Eli Fine pushed his chair back but seemed
uncertain about whether he should be objecting to this line of questioning.
“The girl he killed was sixteen,” Mike went on.
“Jamal stabbed her in the back when she made the mistake of accidentally
busting up a drug sale by knocking on the wrong door.”
“Did there come a time when you asked Dr. Prinzer
for a comparison to be made to Mr. Griggs’s DNA?”
Mike shifted in his seat and ran his fingers
through his hair. “Yeah, about three months ago, just after his robbery
conviction.”
“Would you tell the court what result you were
given?”
“Objection, Your Honor.”
“On your feet, Mr. Fine,” Moffett said. “That’s
the only way I can overrule you. What grounds?”
“Hearsay.”
“You’re not offering this for the truth of it, are
you, Alex? Dr. Prinzer’s going to testify, too, isn’t she?” Moffett asked,
without waiting for my answers. “Overruled. It’s just a hearing, young man. You
got no jury. Save your energy for cross-examination.”
Fine sat down and scribbled furiously on his legal
pad while Mike answered the question. “There was no hit, Ms. Cooper, but Dr.
Prinzer told me she had a partial match.”

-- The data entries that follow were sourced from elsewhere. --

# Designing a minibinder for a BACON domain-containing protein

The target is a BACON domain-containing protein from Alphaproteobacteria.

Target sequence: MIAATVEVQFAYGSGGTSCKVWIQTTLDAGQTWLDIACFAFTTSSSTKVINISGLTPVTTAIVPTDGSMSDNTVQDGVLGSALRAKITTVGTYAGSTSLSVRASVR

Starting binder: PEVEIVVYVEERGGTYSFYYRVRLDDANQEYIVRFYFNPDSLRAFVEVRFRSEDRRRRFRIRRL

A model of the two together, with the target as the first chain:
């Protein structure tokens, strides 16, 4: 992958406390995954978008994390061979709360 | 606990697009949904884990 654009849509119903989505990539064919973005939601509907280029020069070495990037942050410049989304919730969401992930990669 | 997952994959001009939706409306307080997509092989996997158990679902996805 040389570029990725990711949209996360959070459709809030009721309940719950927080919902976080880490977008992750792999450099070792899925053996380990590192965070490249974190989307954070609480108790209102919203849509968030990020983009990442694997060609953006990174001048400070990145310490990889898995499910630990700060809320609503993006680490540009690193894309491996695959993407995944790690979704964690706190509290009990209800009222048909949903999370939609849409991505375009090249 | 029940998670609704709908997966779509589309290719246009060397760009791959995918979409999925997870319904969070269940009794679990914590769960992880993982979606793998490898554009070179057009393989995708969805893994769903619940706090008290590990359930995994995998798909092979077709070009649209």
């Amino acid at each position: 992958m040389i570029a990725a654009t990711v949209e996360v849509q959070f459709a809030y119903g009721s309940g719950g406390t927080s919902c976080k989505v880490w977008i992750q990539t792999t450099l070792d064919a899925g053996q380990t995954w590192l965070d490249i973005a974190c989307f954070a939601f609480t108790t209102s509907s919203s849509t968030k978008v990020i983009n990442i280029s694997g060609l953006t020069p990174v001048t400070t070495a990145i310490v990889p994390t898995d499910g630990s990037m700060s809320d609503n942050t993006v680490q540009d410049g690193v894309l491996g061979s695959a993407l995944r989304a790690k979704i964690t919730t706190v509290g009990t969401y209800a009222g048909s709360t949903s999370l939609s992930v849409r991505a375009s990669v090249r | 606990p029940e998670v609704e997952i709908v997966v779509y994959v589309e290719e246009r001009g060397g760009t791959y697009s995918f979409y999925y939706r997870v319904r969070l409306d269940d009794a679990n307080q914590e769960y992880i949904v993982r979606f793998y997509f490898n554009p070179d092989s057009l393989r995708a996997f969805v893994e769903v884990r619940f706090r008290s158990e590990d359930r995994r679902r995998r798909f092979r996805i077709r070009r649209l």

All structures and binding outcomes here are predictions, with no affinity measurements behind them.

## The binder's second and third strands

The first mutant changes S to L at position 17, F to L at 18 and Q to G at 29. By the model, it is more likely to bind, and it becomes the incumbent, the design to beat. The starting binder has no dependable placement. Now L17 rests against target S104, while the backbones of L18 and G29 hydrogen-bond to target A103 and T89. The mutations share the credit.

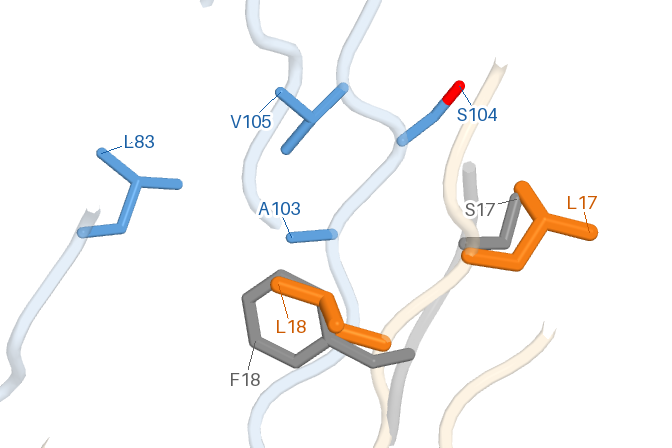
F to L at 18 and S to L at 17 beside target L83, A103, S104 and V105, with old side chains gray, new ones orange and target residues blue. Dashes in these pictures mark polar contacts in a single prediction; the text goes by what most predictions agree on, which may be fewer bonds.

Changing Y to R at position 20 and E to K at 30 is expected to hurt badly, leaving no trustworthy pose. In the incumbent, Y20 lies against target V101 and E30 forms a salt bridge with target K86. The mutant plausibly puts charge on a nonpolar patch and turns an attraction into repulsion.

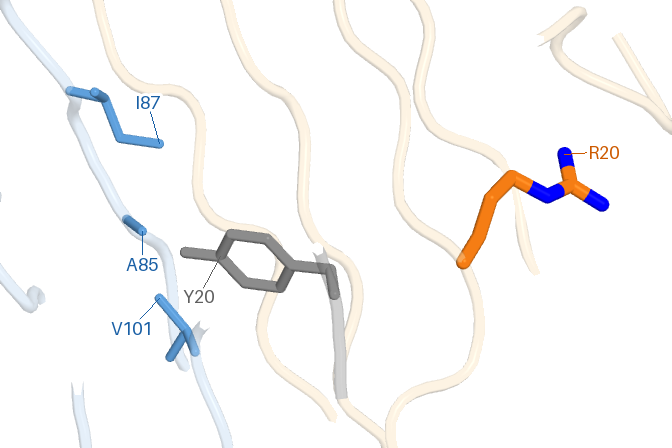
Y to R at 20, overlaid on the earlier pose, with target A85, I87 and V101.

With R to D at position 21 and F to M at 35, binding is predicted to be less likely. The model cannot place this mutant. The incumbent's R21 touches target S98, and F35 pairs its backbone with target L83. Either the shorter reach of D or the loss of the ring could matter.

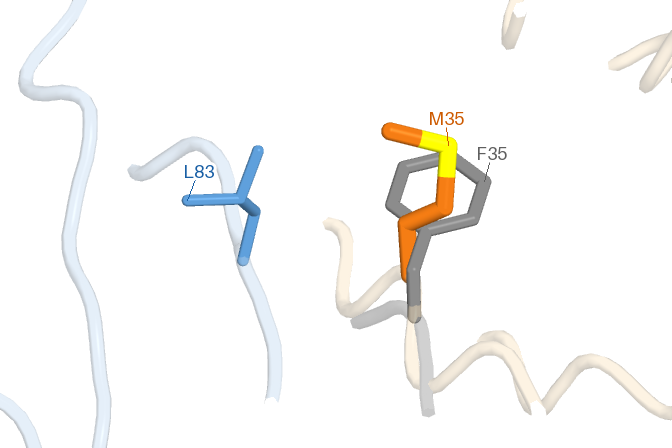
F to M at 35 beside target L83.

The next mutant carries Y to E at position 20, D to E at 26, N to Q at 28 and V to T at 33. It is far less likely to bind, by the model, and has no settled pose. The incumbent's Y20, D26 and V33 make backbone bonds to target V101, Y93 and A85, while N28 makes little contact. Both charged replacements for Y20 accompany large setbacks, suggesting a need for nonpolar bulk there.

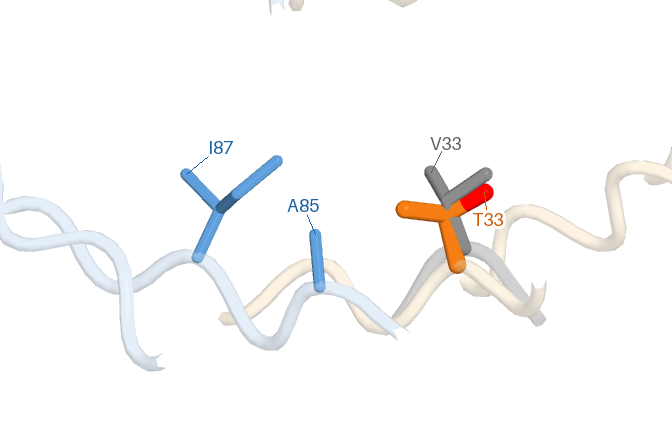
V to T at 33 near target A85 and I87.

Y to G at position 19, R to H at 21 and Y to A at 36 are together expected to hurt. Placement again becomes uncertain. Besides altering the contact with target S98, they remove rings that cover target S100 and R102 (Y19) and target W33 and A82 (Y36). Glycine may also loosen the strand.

I finished questioning Mike, establishing that every
other means of identifying the perpetrator in Kayesha’s homicide had been
unsuccessful. Moffett needed to understand that a kinship search was our only
alternative. Fine went nowhere with his brief cross-examination, and Mike
stepped down from the stand.
“The People call Dr. Mathilde Prinzer,” I said.
She would take the scientific piece of the testimony forward.
It took more than fifteen minutes to list her
credentials and establish her unique expertise in this still-evolving field of
forensic science. If this case of first impression was to stand up to appellate
scrutiny, I wanted the full effect of this brilliant scientist’s body of work.
In addition to her daily routine with the five
city prosecutors’ offices and the NYPD, Mattie had been among the OCME heroes
of 9/11, working doggedly with her colleagues to identify victims from
thousands of tiny fragments of human tissue.